If retaining these businesses and the jobs they support are important to these states, it’s hard to tell by recent legislative efforts. Anti-gun states continue to shoot themselves in the foot with proposed new regulations that would make keeping gun businesses located there even more difficult.

Gun manufacturers say proposed micro-stamping laws could drive Colt out of Connecticut and Remington out of New York, which are among more than half a dozen states where the legislation has been introduced. California, which employs more firearms industry workers than any other state, has already approved a micro-stamping law that is pending.

Carlton S. Chen, a vice president at Colt, said the company would have few qualms about leaving Connecticut if micro-stamping became law.
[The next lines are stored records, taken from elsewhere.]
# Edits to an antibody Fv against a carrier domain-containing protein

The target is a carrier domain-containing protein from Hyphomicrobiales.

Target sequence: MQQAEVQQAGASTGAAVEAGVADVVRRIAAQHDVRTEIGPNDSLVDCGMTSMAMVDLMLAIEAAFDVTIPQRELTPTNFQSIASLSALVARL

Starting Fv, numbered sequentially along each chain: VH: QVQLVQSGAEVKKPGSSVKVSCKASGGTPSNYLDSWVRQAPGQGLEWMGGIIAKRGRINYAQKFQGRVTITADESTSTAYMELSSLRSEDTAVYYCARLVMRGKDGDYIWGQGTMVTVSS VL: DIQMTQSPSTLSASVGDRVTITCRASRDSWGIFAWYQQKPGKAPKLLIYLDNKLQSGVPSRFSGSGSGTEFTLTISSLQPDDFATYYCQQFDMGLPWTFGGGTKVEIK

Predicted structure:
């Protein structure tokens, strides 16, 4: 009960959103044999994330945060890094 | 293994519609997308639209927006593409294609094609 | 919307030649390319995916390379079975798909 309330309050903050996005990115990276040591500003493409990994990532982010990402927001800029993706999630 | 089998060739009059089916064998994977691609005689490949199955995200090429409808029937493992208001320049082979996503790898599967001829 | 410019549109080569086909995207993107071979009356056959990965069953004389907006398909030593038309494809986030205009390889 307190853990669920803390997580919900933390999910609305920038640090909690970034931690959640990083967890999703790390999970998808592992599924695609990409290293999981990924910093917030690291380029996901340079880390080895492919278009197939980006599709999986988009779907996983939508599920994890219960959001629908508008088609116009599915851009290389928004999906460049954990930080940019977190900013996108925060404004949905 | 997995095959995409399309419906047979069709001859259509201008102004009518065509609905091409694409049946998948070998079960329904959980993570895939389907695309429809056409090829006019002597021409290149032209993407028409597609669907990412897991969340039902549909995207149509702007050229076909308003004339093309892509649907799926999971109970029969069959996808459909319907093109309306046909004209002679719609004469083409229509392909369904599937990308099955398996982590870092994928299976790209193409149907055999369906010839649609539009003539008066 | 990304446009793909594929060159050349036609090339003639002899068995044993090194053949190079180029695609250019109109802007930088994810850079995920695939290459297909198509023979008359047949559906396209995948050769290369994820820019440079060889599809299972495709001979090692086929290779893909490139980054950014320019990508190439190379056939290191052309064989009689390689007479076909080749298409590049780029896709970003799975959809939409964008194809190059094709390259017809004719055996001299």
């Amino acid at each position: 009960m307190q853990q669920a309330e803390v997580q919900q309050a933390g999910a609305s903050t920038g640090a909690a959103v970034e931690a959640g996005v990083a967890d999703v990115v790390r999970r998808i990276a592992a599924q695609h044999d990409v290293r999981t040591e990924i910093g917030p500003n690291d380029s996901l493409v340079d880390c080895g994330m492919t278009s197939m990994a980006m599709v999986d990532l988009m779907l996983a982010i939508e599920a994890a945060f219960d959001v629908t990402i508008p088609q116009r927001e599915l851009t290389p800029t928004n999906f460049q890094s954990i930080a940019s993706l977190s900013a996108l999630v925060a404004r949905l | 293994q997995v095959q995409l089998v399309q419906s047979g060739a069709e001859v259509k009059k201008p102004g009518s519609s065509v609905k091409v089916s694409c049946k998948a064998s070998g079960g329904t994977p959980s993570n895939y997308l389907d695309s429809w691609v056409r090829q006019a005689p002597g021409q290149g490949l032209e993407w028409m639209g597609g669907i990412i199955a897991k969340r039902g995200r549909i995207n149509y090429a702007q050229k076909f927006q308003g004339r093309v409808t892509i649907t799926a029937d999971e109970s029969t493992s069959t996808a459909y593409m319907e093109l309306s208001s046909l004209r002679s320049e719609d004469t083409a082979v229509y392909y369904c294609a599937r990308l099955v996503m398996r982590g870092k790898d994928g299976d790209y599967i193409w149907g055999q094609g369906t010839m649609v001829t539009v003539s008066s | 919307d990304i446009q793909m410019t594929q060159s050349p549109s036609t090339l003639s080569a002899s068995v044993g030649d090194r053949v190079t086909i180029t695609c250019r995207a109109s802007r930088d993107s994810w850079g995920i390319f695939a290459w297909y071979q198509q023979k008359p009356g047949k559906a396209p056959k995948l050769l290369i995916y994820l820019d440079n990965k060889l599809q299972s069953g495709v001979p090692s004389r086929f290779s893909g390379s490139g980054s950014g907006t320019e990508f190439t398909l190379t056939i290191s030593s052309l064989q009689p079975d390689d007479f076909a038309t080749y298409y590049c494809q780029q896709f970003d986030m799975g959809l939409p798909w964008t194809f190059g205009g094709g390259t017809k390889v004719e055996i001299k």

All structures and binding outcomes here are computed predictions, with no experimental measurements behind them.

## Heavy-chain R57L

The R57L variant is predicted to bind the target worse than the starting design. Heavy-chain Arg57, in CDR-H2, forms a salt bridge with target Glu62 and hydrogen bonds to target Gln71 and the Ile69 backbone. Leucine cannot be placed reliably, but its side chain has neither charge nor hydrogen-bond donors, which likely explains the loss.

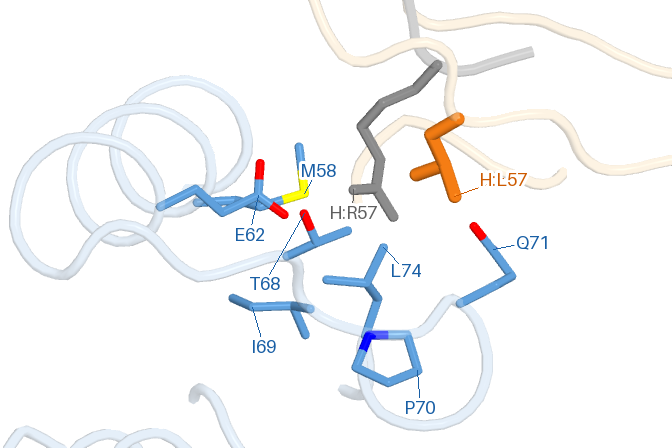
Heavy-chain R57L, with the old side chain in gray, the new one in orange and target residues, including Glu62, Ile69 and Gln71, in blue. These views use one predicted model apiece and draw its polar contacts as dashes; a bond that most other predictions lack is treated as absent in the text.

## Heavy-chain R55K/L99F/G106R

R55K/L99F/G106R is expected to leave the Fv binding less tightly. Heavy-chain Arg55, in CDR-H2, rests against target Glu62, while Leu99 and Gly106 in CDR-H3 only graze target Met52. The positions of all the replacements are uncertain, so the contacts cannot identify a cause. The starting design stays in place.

“At that point, we and other firearms manufacturers doing business in Connecticut would need to seriously consider whether we should completely move ourselves out of Connecticut and relocate to a friendlier state,” Mr. Chen said in written testimony to a state legislative committee in 2008. “The upshot would be a loss of thousands of jobs.”

Despite their inhospitable business environments, the anti-gun states are trying to hold on to what they have. Massachusetts gave Smith & Wesson a $6 million tax credit to move jobs from New Hampshire. They also printed a brochure hyping the state’s firearms history going back to the Springfield arsenal creation in the 19th century. But history and tradition probably won’t cut much ice in the face of right to work laws and welcoming environments elsewhere. And there’s another time-tested American tradition: voting with your feet.

The quest for firearms jobs has made for some unexpected partnerships. In New York, Senator Charles E. Schumer issued a news release in May praising Remington after it agreed to move a factory from Maine, bringing with it 40 to 50 jobs.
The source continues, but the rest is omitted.